>>>>>

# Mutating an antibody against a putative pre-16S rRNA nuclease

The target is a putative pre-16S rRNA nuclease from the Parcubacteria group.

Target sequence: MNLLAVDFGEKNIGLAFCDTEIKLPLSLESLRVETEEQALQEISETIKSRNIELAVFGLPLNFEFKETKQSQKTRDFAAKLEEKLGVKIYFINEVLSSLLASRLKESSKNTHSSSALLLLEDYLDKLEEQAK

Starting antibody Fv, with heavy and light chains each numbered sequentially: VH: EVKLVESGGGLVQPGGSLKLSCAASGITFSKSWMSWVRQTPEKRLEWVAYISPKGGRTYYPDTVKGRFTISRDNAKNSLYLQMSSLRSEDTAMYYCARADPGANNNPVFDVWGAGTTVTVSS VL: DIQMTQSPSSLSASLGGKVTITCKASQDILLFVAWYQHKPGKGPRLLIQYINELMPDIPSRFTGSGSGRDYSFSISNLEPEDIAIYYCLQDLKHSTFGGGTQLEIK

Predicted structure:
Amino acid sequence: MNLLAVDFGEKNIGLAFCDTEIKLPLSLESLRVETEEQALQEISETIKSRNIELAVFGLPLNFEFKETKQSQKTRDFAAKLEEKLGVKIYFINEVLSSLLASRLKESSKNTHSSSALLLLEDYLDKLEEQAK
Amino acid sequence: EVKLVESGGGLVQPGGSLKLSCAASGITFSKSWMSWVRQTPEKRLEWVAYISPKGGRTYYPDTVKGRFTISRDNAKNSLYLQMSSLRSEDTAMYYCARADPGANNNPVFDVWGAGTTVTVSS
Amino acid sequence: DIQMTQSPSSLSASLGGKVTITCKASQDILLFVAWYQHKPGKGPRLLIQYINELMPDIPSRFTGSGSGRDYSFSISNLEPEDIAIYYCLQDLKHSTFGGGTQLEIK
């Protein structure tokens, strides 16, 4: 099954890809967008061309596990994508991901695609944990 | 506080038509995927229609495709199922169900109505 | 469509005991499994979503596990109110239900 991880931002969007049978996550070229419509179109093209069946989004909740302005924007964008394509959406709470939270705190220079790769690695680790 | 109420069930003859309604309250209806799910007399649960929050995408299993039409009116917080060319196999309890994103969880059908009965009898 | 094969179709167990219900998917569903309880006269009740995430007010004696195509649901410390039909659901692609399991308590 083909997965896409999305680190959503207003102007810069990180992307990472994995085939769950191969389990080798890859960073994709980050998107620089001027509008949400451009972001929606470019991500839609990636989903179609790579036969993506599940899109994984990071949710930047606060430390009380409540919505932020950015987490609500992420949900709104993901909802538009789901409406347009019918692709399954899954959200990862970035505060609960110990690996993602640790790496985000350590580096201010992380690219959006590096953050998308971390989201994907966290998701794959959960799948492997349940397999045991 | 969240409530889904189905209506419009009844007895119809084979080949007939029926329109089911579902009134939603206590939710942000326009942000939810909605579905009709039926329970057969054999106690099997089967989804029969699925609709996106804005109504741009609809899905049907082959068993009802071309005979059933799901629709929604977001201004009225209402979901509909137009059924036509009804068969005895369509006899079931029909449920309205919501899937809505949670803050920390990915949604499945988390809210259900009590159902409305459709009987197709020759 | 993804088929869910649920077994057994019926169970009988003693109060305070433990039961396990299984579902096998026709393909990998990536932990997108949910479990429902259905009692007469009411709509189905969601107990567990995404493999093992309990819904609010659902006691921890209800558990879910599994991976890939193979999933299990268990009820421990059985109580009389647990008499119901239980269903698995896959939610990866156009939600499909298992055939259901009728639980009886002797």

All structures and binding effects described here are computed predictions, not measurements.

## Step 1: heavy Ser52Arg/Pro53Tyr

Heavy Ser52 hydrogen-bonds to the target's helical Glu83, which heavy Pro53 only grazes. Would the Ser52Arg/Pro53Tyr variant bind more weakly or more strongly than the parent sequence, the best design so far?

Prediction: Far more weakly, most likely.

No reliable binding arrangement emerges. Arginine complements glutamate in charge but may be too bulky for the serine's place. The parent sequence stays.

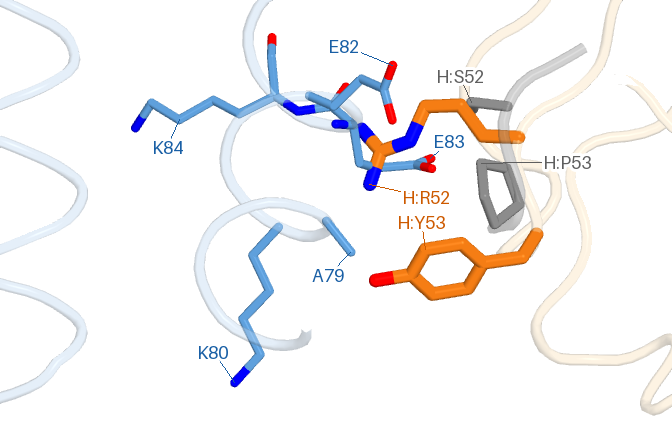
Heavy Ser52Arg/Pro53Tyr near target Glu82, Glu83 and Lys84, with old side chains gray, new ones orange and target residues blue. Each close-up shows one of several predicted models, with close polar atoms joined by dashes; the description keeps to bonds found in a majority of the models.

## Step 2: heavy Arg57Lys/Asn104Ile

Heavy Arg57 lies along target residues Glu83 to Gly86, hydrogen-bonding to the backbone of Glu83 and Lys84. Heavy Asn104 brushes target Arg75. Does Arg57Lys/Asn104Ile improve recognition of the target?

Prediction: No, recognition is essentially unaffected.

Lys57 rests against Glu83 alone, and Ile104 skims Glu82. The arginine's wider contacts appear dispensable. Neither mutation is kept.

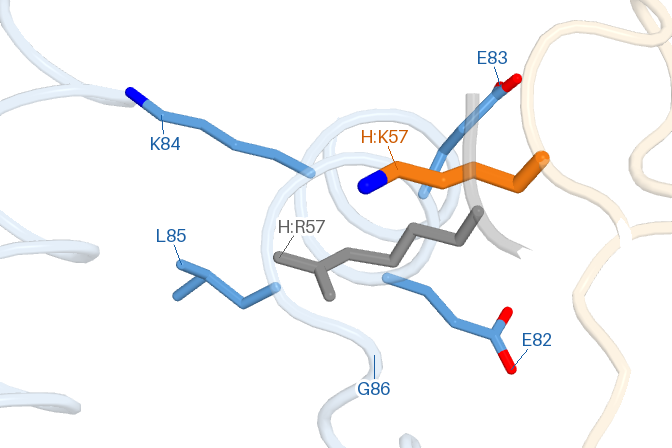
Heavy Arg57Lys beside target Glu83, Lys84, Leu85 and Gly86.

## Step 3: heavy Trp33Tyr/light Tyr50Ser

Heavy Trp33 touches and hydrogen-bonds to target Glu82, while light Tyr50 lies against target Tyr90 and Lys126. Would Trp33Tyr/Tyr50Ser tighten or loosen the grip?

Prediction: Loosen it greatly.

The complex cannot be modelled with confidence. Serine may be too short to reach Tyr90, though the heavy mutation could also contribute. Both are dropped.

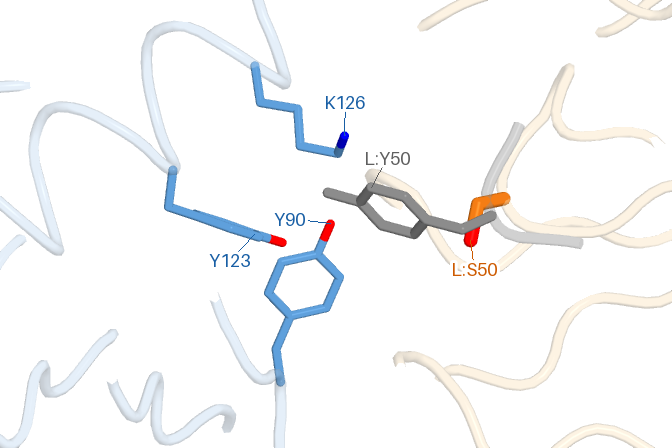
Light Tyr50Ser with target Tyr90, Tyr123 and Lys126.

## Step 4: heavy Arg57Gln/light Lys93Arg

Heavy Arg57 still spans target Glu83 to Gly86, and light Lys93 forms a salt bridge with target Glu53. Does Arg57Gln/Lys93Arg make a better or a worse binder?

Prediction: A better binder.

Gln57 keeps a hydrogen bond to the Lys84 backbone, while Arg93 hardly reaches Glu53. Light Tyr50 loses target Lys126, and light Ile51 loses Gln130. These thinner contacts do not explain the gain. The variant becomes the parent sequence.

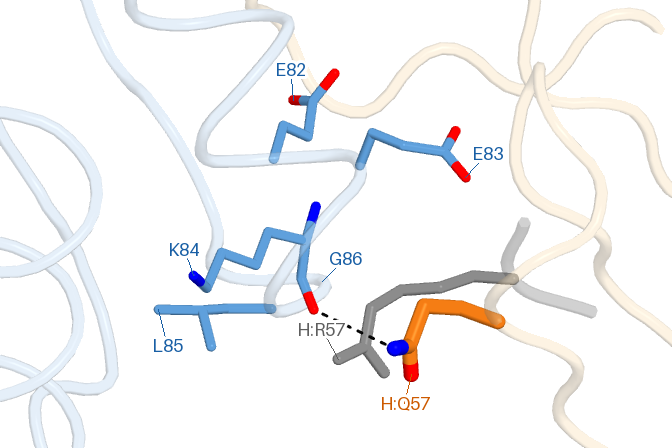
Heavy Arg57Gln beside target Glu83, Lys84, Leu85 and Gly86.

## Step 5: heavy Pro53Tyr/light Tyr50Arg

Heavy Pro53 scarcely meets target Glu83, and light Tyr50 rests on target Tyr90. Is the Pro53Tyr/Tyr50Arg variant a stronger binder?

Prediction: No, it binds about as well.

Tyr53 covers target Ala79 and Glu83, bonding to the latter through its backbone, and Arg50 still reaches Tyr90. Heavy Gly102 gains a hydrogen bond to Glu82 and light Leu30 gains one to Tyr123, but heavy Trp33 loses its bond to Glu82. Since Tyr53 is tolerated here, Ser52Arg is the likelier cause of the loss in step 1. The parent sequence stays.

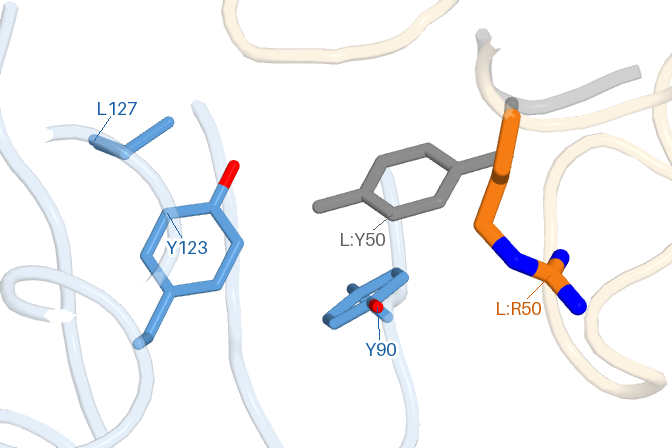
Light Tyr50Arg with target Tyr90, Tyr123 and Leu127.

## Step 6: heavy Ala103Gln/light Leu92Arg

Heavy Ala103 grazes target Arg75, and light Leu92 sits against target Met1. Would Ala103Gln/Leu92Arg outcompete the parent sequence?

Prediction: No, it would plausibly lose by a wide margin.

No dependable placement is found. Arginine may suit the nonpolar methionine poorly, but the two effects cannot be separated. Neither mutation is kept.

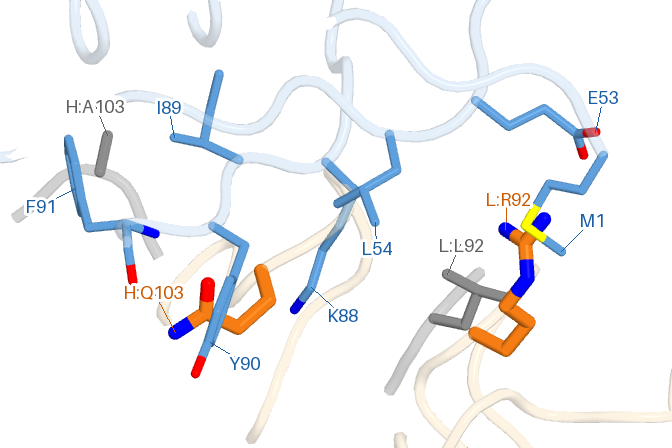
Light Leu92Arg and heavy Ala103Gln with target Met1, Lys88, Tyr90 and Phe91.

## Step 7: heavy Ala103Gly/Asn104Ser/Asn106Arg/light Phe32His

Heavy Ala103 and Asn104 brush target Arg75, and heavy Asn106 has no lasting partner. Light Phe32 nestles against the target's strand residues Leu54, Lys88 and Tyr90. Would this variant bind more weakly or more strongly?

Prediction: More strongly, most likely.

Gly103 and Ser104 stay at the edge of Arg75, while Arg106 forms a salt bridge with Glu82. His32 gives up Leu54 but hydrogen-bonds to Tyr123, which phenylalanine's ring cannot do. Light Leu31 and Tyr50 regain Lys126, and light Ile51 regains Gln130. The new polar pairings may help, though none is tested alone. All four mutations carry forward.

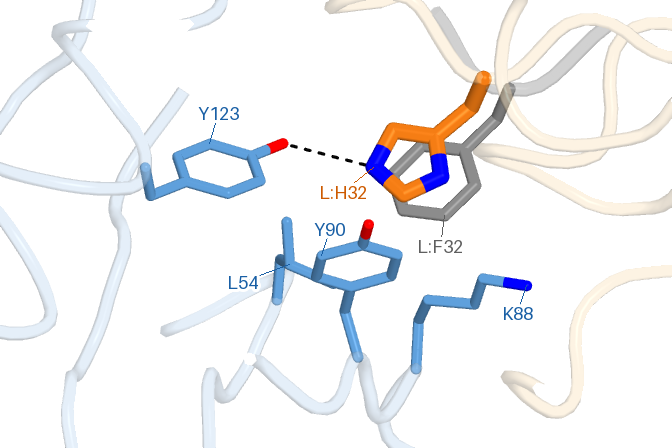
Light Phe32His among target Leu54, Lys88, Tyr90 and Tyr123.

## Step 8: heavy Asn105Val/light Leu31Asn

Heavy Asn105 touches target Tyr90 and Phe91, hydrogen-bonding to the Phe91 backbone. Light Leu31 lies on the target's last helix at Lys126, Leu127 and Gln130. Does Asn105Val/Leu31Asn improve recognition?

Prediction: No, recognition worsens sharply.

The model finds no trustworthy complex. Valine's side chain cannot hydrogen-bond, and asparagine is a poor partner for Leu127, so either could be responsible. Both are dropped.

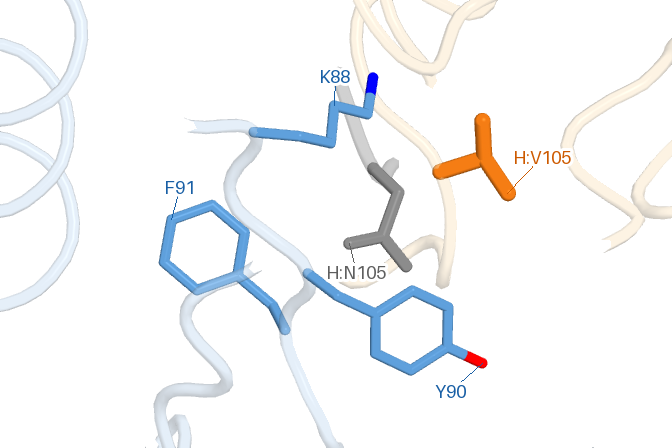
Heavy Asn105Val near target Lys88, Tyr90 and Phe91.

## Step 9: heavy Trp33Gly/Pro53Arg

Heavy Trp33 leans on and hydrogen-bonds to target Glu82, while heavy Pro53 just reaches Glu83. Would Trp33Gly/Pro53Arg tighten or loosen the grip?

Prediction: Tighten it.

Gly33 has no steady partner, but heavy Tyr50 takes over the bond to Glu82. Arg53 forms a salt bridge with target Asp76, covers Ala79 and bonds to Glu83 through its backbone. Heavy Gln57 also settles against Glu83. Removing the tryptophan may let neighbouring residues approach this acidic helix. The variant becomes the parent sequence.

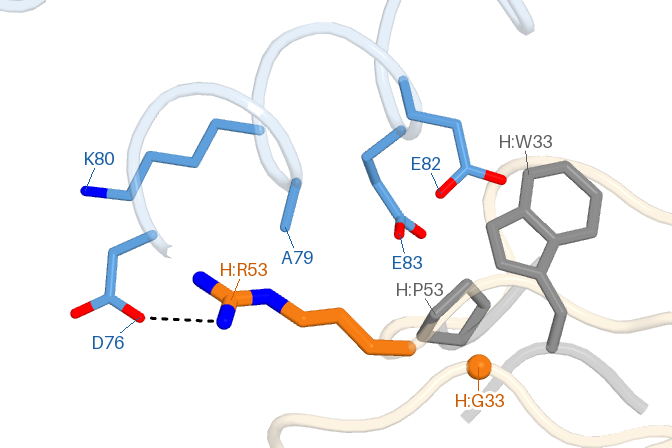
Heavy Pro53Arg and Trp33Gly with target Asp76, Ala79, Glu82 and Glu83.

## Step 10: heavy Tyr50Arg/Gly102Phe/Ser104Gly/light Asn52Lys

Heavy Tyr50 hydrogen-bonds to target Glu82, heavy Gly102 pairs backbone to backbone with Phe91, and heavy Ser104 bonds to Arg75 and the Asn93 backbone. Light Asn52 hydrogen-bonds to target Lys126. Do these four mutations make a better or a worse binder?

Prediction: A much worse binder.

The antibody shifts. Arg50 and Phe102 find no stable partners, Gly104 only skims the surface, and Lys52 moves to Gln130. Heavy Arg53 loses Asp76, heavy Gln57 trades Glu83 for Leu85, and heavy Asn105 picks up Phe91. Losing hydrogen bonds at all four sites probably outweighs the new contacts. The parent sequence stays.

<<<<<
>>>>>

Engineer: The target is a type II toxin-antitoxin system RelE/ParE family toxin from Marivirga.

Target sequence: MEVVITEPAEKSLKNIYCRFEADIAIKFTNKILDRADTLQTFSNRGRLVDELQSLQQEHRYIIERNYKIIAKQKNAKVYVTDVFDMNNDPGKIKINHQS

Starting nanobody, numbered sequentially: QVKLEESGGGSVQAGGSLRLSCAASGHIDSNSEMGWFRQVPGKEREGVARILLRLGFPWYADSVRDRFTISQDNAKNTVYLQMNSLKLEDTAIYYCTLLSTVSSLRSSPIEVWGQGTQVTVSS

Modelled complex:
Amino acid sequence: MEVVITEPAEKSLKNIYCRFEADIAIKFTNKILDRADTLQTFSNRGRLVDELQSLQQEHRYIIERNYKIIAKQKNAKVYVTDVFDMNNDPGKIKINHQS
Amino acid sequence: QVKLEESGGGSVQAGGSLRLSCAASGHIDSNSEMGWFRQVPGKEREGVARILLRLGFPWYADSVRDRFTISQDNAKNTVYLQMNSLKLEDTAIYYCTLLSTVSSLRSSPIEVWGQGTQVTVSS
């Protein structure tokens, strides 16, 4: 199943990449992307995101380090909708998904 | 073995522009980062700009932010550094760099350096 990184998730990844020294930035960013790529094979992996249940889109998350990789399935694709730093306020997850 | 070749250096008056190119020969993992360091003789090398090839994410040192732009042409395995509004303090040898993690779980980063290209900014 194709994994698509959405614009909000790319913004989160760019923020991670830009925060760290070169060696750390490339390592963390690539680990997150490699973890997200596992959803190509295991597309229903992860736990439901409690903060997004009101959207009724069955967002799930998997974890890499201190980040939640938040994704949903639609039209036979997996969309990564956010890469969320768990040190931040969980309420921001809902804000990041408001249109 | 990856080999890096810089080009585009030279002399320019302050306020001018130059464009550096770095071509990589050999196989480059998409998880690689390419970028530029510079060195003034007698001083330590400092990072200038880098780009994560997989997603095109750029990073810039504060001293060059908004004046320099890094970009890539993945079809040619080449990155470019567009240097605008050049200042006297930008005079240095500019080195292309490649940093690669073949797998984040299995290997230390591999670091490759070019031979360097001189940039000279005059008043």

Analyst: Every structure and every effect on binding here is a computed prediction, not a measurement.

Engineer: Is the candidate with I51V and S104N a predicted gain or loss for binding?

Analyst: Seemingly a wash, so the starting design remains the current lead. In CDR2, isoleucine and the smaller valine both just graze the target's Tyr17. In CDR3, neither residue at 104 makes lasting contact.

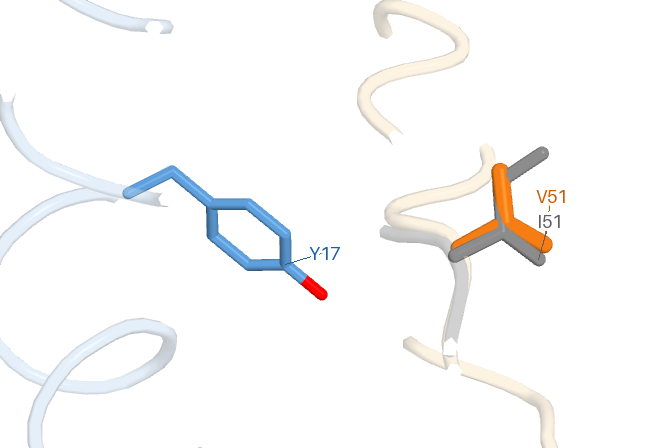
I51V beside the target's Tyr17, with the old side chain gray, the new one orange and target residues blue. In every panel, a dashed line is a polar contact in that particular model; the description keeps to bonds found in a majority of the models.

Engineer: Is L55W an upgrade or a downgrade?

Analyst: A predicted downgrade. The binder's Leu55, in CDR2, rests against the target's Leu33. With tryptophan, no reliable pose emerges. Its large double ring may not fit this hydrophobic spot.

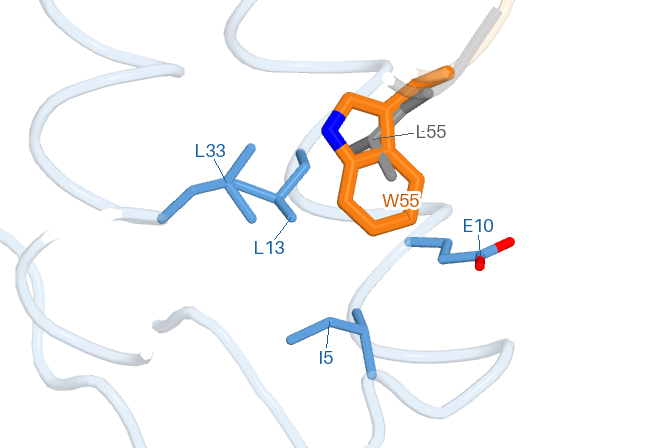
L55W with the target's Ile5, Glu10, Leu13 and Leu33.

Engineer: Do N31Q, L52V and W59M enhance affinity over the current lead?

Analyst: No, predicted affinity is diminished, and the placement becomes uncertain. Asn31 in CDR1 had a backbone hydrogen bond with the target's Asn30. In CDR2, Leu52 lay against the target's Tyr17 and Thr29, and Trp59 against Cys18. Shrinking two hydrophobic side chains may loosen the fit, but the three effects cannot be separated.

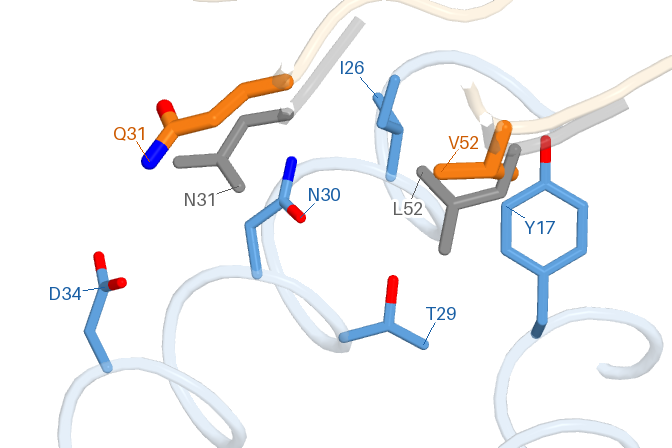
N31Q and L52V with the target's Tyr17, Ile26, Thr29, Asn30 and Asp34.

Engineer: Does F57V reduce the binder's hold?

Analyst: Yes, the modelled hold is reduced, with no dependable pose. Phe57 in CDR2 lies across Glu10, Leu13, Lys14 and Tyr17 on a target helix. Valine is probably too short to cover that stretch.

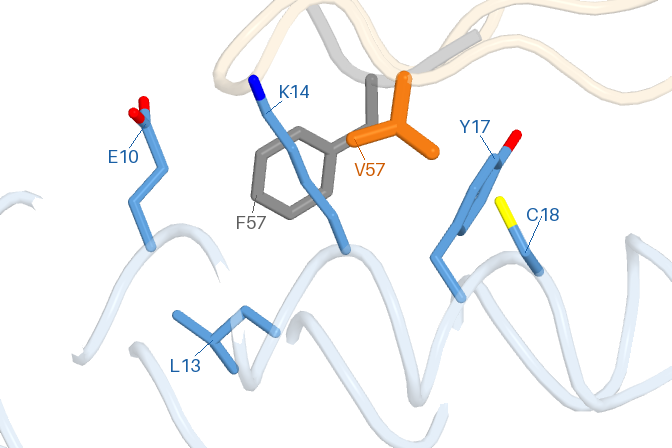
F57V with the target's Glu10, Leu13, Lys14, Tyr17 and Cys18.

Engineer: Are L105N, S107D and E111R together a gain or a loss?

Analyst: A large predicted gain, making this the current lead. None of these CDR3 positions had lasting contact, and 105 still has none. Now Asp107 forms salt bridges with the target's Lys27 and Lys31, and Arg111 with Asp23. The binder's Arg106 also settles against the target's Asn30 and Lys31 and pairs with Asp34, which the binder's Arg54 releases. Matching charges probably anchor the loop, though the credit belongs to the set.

<<<<<

Look through the listing above for the line with "Prediction: No, it would" and the line with "Light Leu92Arg and". Write out exactly those lines and everything between, leaving out pictures.

- **Answer space**:
Prediction: No, it would plausibly lose by a wide margin.

No dependable placement is found. Arginine may suit the nonpolar methionine poorly, but the two effects cannot be separated. Neither mutation is kept.

Light Leu92Arg and heavy Ala103Gln with target Met1, Lys88, Tyr90 and Phe91.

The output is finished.